── Excerpted data ──

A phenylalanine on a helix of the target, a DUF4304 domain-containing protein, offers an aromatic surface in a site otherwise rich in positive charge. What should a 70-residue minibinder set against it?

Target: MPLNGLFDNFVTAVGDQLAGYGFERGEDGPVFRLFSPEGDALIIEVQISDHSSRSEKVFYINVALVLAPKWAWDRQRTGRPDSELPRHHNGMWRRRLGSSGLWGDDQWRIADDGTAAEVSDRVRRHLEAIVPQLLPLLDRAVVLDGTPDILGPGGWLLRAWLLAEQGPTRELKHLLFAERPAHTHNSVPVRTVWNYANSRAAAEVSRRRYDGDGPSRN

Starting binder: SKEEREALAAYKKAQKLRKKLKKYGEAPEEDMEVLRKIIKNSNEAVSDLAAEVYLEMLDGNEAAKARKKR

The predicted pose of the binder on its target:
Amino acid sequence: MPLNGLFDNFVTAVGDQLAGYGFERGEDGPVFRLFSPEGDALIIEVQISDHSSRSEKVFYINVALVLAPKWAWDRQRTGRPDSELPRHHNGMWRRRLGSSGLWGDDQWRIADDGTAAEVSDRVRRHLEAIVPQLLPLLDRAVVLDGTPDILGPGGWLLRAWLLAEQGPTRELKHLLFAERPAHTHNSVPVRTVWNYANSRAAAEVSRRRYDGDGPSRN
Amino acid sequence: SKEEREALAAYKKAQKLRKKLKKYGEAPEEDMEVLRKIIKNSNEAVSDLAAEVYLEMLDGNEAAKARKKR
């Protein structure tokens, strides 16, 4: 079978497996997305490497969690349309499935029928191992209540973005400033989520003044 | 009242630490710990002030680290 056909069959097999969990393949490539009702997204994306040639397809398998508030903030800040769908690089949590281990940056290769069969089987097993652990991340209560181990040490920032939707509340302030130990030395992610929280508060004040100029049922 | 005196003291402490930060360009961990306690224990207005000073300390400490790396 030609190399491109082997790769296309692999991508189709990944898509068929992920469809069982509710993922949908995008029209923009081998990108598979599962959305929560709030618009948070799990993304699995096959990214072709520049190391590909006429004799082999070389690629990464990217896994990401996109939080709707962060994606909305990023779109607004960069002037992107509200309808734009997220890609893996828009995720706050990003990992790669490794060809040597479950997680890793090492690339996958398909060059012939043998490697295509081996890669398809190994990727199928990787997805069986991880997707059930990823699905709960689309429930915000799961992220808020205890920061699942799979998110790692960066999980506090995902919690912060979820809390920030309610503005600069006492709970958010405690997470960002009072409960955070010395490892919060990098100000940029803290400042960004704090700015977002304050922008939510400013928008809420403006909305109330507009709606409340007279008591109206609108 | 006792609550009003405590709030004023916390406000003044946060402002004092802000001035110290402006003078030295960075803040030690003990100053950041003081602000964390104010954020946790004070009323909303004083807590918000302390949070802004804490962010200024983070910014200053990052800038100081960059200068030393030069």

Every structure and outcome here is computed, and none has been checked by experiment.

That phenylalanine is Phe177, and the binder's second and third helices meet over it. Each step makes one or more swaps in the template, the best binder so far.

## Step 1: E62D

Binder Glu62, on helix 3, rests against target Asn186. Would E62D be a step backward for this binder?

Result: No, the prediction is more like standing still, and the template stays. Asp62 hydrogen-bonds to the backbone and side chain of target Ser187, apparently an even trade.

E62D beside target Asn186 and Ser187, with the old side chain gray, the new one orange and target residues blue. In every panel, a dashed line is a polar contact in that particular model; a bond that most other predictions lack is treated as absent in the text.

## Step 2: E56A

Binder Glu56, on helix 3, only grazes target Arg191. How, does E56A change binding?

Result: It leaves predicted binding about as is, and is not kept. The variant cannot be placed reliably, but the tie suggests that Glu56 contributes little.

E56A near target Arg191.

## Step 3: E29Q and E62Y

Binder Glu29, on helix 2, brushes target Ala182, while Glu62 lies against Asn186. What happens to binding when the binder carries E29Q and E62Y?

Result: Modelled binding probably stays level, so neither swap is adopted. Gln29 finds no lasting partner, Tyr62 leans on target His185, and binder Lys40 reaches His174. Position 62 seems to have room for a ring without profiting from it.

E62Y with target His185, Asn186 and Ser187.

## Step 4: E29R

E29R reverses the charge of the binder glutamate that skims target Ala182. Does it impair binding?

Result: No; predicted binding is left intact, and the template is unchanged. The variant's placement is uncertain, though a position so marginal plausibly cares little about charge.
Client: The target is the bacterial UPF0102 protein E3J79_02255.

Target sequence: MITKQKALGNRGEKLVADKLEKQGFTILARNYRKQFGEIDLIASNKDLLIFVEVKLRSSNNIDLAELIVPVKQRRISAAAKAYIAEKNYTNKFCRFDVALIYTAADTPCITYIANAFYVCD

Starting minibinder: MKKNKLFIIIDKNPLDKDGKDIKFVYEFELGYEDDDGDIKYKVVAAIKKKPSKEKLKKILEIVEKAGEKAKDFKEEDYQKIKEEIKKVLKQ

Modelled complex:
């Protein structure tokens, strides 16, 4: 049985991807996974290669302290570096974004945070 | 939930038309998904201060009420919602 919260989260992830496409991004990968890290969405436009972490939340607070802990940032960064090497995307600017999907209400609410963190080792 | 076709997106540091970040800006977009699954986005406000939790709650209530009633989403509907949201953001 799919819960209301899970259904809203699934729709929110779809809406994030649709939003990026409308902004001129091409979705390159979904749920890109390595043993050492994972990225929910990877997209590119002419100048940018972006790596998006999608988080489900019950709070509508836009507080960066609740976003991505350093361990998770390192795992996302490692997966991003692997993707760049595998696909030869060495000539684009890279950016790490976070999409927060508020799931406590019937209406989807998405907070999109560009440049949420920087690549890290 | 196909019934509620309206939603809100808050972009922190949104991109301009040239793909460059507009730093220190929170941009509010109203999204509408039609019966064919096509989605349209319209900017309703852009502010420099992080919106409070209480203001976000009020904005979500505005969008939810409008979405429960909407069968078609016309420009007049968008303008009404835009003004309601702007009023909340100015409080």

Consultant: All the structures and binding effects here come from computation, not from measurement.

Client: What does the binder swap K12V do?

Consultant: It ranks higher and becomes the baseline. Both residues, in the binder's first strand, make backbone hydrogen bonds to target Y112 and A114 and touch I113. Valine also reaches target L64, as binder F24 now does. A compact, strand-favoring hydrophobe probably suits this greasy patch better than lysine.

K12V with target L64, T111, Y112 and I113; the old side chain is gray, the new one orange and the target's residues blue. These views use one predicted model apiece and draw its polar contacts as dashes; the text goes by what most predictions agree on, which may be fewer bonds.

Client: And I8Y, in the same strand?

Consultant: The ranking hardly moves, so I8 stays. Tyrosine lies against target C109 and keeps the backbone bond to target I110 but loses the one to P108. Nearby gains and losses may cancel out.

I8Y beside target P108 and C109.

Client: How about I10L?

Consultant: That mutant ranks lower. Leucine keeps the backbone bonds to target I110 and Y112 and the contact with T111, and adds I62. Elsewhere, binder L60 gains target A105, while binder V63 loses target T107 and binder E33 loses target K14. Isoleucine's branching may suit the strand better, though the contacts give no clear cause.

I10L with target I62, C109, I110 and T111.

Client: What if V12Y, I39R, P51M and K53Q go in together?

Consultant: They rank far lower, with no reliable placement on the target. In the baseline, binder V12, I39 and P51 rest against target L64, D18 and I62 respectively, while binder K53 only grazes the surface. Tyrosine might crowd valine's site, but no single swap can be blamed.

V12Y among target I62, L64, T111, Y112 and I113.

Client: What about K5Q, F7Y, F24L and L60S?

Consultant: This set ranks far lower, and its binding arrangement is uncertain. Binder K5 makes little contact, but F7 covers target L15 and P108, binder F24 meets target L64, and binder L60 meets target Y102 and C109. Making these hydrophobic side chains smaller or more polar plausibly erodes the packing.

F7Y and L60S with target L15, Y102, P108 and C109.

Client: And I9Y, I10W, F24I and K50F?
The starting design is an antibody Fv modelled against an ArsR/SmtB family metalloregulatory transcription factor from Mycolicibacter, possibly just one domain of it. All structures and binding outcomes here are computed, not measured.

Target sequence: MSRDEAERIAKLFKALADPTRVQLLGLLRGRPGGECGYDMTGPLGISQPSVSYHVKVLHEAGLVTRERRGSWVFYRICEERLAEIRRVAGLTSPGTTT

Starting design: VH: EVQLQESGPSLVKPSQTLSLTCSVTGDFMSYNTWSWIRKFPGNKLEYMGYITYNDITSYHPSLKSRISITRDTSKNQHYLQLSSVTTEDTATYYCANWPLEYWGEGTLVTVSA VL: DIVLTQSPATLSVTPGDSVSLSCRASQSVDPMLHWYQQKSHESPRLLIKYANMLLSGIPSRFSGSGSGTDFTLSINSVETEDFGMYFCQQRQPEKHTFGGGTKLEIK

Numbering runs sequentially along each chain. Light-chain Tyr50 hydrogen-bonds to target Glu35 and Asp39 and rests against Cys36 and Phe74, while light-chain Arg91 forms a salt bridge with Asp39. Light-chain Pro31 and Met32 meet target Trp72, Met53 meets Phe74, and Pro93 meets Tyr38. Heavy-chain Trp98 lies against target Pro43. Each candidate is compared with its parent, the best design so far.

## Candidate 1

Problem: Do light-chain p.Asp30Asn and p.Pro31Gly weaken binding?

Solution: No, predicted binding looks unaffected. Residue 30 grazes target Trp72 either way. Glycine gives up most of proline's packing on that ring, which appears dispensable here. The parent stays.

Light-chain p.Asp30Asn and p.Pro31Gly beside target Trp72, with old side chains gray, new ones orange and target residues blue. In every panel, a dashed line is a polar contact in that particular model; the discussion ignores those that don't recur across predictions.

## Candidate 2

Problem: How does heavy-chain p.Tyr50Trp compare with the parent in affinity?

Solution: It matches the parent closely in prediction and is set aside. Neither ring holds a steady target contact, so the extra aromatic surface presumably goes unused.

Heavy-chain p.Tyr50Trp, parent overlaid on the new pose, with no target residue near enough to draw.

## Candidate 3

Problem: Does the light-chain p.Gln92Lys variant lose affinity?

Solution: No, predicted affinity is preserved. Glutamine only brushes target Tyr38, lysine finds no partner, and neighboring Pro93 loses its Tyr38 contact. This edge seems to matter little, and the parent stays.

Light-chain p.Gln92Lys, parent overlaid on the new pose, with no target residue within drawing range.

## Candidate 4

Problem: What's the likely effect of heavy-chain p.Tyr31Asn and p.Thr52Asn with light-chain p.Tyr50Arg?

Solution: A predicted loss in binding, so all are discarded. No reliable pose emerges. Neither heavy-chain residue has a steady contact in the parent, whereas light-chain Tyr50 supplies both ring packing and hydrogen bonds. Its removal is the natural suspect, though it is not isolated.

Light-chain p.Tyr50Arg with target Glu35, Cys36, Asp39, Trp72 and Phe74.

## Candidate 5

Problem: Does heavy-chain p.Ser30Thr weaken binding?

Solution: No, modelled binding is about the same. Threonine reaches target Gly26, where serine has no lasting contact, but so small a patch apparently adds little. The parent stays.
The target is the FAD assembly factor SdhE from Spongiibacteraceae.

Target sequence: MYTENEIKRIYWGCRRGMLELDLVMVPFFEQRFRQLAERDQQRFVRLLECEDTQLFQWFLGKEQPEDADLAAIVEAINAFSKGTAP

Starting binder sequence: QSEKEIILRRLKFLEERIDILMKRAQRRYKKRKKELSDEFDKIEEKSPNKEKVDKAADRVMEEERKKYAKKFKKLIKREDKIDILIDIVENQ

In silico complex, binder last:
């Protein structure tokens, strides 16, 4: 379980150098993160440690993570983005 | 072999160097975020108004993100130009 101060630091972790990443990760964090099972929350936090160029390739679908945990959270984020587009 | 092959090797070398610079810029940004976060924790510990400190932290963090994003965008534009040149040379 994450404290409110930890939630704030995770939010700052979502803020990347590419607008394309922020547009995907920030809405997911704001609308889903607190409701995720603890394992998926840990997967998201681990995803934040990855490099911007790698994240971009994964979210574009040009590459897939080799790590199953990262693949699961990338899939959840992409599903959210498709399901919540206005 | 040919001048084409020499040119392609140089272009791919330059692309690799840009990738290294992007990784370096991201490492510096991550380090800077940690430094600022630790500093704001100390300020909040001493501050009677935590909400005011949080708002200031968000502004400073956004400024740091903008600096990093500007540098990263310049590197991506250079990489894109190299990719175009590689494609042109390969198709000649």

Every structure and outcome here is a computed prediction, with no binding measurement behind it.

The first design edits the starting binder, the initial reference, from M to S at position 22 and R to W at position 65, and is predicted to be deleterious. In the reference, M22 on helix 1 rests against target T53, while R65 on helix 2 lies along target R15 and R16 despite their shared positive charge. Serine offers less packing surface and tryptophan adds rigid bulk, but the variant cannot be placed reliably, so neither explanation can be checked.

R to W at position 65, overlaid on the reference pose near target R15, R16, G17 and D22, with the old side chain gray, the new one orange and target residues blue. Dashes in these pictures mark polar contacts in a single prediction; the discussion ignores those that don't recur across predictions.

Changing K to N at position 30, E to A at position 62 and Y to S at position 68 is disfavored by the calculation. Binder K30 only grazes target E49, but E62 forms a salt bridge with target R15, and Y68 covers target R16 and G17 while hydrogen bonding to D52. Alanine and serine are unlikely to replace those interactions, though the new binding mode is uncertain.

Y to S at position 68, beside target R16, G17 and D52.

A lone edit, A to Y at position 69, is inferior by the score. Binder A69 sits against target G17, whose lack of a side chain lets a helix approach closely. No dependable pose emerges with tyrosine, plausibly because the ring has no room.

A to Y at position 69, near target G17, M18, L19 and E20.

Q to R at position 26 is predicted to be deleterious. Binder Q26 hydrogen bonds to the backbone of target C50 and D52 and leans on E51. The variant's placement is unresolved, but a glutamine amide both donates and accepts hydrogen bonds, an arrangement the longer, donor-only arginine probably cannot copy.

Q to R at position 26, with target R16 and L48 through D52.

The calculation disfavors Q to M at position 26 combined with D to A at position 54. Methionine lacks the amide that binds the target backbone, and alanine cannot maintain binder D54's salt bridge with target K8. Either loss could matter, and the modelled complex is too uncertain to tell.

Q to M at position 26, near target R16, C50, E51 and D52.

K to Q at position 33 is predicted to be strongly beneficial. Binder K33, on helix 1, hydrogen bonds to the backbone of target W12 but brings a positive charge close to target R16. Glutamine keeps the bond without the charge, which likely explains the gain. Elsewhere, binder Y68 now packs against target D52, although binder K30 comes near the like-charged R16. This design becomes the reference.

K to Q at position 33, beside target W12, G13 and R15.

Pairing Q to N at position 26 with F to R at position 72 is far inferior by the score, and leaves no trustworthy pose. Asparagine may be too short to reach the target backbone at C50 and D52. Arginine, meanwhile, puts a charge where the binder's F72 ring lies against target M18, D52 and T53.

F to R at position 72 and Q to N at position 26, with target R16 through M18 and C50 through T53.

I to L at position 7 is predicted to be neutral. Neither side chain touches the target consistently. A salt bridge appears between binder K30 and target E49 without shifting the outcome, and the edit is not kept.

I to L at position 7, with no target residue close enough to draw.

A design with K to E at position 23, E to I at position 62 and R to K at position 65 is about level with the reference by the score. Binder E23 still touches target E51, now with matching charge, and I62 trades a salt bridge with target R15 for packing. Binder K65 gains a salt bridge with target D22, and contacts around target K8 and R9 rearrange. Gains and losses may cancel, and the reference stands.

───

— Task goal —
Lines with "lysine" in the records above: copy every one of them.

— Answer to this exercise —
Consultant: It ranks higher and becomes the baseline. Both residues, in the binder's first strand, make backbone hydrogen bonds to target Y112 and A114 and touch I113. Valine also reaches target L64, as binder F24 now does. A compact, strand-favoring hydrophobe probably suits this greasy patch better than lysine.
Solution: No, predicted affinity is preserved. Glutamine only brushes target Tyr38, lysine finds no partner, and neighboring Pro93 loses its Tyr38 contact. This edge seems to matter little, and the parent stays.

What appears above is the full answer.